### [EXERCISE DIRECTIONS]
Below are lines of data; restate word for word those running from the line containing "Trial 2 examined" to the line containing "Binder Y16→D with", inclusive, and no others.

Collected data
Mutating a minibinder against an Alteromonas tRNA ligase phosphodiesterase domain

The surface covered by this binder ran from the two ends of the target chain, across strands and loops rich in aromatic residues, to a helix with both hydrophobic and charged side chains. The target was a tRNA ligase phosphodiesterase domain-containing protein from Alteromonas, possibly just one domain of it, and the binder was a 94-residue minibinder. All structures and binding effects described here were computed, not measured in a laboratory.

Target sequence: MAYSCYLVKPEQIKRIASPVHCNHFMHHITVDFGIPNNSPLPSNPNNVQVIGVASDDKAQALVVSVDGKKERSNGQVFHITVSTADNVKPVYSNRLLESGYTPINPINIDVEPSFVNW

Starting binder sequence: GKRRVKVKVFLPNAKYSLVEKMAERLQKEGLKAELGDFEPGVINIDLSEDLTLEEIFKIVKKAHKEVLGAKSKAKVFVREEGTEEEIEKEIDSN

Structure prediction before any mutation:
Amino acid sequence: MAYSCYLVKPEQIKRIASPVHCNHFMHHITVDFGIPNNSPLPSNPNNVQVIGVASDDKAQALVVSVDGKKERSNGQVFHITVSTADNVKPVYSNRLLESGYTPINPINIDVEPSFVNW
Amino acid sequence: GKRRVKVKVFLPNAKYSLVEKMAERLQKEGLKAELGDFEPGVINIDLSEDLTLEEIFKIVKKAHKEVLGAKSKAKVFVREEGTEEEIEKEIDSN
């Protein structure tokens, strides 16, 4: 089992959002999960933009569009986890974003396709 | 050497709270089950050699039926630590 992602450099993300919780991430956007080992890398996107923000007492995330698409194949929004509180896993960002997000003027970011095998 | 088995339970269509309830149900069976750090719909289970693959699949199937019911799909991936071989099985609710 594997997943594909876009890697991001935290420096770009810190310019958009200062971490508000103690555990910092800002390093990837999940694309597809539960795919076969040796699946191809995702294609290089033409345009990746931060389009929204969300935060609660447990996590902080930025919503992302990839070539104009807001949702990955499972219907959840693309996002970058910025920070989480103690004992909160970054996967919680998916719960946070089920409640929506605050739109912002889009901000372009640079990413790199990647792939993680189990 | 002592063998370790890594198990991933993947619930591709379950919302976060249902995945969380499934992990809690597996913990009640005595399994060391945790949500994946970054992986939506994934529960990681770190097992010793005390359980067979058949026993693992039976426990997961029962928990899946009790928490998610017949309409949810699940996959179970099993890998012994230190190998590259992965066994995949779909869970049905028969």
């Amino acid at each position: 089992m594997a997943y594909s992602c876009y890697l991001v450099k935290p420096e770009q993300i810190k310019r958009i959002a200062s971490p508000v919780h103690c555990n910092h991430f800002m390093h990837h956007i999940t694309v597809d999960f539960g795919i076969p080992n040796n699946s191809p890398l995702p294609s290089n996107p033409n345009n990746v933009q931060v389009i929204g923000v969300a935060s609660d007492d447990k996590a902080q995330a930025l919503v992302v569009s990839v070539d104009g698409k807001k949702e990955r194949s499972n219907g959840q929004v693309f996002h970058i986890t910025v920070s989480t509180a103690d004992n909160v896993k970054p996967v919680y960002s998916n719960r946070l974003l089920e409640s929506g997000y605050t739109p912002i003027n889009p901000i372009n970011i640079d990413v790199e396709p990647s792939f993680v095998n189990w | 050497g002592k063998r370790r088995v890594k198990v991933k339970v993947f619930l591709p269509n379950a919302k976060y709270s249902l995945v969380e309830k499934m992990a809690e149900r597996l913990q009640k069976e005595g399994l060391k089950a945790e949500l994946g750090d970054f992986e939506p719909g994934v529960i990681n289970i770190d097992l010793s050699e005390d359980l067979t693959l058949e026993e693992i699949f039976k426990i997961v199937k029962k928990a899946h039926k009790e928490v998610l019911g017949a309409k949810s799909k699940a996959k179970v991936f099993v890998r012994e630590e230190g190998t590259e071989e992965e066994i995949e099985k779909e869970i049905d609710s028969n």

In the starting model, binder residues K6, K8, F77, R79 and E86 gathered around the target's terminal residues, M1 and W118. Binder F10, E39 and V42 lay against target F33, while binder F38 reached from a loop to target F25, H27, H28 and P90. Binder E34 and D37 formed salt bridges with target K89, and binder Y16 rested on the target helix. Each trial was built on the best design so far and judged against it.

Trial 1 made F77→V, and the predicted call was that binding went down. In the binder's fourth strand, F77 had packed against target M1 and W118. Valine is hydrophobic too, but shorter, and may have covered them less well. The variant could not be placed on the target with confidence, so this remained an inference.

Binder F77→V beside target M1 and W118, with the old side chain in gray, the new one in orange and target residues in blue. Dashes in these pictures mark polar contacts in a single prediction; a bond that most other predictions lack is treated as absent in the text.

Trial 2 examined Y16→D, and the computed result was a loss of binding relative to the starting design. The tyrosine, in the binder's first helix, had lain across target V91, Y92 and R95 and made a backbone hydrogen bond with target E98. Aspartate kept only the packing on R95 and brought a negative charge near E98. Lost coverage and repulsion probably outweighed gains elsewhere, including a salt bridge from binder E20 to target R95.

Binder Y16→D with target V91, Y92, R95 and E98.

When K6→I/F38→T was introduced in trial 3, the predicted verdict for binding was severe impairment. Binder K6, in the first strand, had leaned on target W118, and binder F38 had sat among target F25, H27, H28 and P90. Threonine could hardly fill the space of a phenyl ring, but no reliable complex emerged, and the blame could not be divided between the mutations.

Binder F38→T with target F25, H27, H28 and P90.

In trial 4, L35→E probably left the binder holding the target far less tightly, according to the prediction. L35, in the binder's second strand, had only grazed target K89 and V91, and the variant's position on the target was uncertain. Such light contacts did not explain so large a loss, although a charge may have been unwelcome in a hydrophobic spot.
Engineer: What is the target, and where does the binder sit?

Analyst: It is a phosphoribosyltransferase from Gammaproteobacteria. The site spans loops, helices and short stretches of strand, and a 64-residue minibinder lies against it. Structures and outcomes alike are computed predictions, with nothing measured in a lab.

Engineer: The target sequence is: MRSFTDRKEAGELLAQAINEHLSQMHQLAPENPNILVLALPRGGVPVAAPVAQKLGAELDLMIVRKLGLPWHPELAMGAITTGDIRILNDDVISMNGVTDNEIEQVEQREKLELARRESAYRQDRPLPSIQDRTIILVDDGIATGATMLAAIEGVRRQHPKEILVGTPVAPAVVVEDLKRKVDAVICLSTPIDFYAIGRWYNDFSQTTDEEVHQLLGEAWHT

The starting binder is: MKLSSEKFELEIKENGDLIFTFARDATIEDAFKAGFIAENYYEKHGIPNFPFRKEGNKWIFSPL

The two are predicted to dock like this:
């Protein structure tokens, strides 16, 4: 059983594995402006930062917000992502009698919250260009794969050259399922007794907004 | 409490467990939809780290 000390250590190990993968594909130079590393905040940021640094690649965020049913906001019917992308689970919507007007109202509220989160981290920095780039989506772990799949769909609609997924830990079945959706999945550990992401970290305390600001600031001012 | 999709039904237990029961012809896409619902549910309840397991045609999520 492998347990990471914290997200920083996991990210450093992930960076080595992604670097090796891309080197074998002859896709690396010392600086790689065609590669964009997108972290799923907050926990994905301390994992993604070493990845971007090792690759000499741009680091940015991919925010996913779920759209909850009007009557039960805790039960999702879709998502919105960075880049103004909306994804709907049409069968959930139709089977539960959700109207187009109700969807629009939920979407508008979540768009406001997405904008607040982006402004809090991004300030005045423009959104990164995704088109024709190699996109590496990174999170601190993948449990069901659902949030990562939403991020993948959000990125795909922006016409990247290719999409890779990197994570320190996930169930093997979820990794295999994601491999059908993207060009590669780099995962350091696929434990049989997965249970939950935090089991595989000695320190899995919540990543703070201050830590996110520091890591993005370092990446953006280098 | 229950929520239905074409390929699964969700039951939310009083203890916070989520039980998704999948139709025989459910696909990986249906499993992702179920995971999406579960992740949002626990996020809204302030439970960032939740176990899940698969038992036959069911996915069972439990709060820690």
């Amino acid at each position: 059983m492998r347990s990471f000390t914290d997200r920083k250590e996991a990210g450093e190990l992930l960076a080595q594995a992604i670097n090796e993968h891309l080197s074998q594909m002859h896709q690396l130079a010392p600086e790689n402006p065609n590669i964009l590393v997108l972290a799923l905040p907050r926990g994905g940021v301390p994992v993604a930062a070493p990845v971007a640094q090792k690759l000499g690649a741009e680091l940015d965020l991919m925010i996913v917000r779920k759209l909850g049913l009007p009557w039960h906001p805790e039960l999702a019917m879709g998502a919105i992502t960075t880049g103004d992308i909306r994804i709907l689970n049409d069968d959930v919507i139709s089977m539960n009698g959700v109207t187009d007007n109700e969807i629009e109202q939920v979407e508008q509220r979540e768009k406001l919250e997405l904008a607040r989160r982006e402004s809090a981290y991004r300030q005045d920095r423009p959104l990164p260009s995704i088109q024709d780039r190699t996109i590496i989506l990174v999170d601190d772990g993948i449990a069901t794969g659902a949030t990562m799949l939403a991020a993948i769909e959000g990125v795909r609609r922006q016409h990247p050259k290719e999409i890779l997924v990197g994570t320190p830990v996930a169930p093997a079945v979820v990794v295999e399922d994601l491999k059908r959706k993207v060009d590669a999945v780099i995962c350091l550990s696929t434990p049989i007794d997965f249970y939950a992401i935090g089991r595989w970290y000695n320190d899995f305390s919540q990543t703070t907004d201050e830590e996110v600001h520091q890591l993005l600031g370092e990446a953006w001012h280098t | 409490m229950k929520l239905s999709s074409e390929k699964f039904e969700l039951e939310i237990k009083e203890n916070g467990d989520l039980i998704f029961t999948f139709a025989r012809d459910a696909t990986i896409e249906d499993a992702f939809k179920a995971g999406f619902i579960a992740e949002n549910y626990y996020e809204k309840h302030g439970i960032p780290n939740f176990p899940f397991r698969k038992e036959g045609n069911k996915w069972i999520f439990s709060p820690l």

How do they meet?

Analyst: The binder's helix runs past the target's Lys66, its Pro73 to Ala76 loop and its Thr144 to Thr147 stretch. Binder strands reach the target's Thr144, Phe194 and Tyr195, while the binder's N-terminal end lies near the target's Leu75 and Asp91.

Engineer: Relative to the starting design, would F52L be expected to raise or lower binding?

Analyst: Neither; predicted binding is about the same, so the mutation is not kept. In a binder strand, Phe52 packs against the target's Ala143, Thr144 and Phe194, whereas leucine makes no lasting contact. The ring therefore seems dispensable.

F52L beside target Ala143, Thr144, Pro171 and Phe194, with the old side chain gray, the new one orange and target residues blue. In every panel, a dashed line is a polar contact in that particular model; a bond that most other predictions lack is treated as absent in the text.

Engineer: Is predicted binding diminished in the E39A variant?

### [TASK SOLUTION]
Trial 2 examined Y16→D, and the computed result was a loss of binding relative to the starting design. The tyrosine, in the binder's first helix, had lain across target V91, Y92 and R95 and made a backbone hydrogen bond with target E98. Aspartate kept only the packing on R95 and brought a negative charge near E98. Lost coverage and repulsion probably outweighed gains elsewhere, including a salt bridge from binder E20 to target R95.

Binder Y16→D with target V91, Y92, R95 and E98.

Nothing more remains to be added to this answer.